Since the sheet removing method according to the present invention is configured as described above, the code representing the order of use of the slabs and the order of application of the slabs to the metal to be annealed is changed. An optimal planing plan can be determined. That is, a combination of the order of use of the slabs and the order of application of the order can be quickly obtained, and a combination satisfying the conditions can be easily found from the combination. For this reason, the yield and the like can be improved, and the time for creating a combination can be reduced. Furthermore, it is possible to objectively evaluate the optimality of the final board removal. As a result, it is possible to obtain a board removing method that can create an optimal board removing plan in a short time that can withstand practical use.

[Brief description of the drawings]

FIG. 1 is a flowchart (a) showing a procedure for creating a board removal plan by a board removal method according to an embodiment of the present invention;
(B).

FIG. 2 is a table showing specifications of a slab and an order and contents of a combination thereof.

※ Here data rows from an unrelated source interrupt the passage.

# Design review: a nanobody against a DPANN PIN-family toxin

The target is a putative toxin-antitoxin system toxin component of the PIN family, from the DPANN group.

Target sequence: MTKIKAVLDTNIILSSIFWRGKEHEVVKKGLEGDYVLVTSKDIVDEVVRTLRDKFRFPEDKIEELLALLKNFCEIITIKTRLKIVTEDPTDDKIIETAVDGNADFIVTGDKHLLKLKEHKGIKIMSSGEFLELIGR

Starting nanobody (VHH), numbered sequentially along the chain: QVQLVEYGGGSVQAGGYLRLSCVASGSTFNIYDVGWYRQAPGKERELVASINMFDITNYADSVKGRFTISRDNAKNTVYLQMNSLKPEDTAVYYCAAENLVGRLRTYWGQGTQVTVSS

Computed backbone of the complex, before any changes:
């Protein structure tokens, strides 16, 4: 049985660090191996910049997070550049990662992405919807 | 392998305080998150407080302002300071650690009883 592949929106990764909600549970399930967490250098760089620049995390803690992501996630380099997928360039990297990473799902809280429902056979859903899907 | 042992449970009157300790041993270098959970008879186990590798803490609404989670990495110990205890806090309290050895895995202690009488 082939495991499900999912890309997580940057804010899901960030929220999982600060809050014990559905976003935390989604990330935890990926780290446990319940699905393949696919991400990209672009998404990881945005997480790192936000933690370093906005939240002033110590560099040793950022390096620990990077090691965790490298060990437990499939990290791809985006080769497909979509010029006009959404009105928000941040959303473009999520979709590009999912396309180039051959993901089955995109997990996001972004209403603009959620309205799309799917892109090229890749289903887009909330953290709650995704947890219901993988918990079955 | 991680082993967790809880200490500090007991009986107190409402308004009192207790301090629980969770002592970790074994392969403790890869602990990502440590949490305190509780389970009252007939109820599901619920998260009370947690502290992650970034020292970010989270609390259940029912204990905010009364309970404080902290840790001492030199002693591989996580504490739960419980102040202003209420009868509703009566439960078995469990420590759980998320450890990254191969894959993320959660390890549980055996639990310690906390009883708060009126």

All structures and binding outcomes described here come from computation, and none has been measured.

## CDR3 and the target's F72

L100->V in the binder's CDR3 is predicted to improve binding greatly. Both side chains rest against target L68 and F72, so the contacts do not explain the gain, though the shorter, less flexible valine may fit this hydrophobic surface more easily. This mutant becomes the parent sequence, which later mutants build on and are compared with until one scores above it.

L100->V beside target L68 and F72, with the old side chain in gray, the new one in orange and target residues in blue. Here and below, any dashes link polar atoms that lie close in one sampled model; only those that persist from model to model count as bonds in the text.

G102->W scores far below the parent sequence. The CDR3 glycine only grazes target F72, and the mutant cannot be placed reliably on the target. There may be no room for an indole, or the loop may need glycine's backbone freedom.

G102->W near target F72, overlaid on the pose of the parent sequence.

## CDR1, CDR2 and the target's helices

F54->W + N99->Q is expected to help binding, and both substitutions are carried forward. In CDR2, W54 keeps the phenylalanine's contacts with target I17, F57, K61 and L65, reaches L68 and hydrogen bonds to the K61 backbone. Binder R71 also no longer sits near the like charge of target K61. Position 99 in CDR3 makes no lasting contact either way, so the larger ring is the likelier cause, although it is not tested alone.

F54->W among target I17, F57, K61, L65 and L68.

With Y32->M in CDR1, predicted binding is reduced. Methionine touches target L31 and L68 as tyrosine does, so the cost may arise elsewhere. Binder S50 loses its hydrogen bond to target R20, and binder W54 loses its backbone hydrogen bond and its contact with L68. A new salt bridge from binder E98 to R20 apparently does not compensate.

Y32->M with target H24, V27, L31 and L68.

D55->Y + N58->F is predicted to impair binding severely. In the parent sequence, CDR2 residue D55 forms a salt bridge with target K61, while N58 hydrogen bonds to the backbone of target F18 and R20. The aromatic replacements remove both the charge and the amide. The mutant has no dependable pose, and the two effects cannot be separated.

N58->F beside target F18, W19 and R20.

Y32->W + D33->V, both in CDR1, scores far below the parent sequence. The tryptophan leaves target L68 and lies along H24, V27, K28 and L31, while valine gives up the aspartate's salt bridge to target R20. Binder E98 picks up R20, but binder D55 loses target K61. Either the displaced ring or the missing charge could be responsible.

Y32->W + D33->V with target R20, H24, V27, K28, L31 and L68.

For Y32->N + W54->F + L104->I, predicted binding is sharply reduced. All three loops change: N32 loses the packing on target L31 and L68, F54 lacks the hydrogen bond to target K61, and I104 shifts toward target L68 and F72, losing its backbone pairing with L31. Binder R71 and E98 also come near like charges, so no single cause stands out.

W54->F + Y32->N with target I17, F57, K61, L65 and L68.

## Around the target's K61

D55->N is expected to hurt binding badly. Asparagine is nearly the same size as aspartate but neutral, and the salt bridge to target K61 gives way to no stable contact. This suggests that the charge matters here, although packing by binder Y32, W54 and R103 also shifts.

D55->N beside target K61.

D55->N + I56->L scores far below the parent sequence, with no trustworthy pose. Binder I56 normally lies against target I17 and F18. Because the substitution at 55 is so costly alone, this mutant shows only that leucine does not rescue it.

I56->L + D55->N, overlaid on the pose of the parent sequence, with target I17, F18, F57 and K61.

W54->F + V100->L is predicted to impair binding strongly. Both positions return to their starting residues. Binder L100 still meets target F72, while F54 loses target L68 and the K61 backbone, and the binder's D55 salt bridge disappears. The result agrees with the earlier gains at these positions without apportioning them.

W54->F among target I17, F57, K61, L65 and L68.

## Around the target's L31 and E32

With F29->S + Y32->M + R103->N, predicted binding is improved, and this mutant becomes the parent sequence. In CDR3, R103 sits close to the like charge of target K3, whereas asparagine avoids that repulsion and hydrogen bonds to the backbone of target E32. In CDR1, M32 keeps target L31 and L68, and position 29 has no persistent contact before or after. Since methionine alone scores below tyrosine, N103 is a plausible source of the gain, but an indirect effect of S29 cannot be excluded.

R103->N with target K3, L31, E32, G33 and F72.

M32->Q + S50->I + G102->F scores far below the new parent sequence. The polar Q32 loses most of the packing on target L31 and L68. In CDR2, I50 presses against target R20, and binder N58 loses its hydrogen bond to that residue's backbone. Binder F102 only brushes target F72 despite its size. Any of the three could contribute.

FIG. 3 is a plan view of the board removing method according to the board removing method of the embodiment.

[Explanation of symbols]

 S: slab (corresponding to plate material) 0: order x, x ', x "... code (or transition candidate) E1, E1', E1" ... evaluation function SA: simulated annealing method

──────────────────────────────────────────────────続 き Continued on the front page (72) Inventor Kazuo Nose 1-5-5 Takatsukadai, Nishi-ku, Kobe-shi, Hyogo Kobe Steel, Ltd. Kobe Research Institute (72) Inventor Shigeru Sakai Kanazawa, Kakogawa-shi, Hyogo No. 1 in Kobe Steel, Ltd.Kakogawa Works (72) Inventor Sasaki Main Budget No. 1, Kanazawa-cho, Kakogawa, Hyogo Prefecture Kobe Steel, Ltd. Company Kobe Steel Works Kakogawa Works (58) Field surveyed (Int. Cl. ⁷ , DB name) B21B 37/00

Claims (1)

(57) [Claims] 1. A method for allocating one or more orders to each of a plurality of plate materials to prepare a plate-cutting plan, the order in which the plate materials are used and the order in which the orders are applied to the plate materials are determined by a simulated annealing method. A planing method in which a planing plan is created for each combination by rearrangement, and an optimal planing plan is determined for each planing plan by applying an evaluation function based on predetermined conditions for the planing.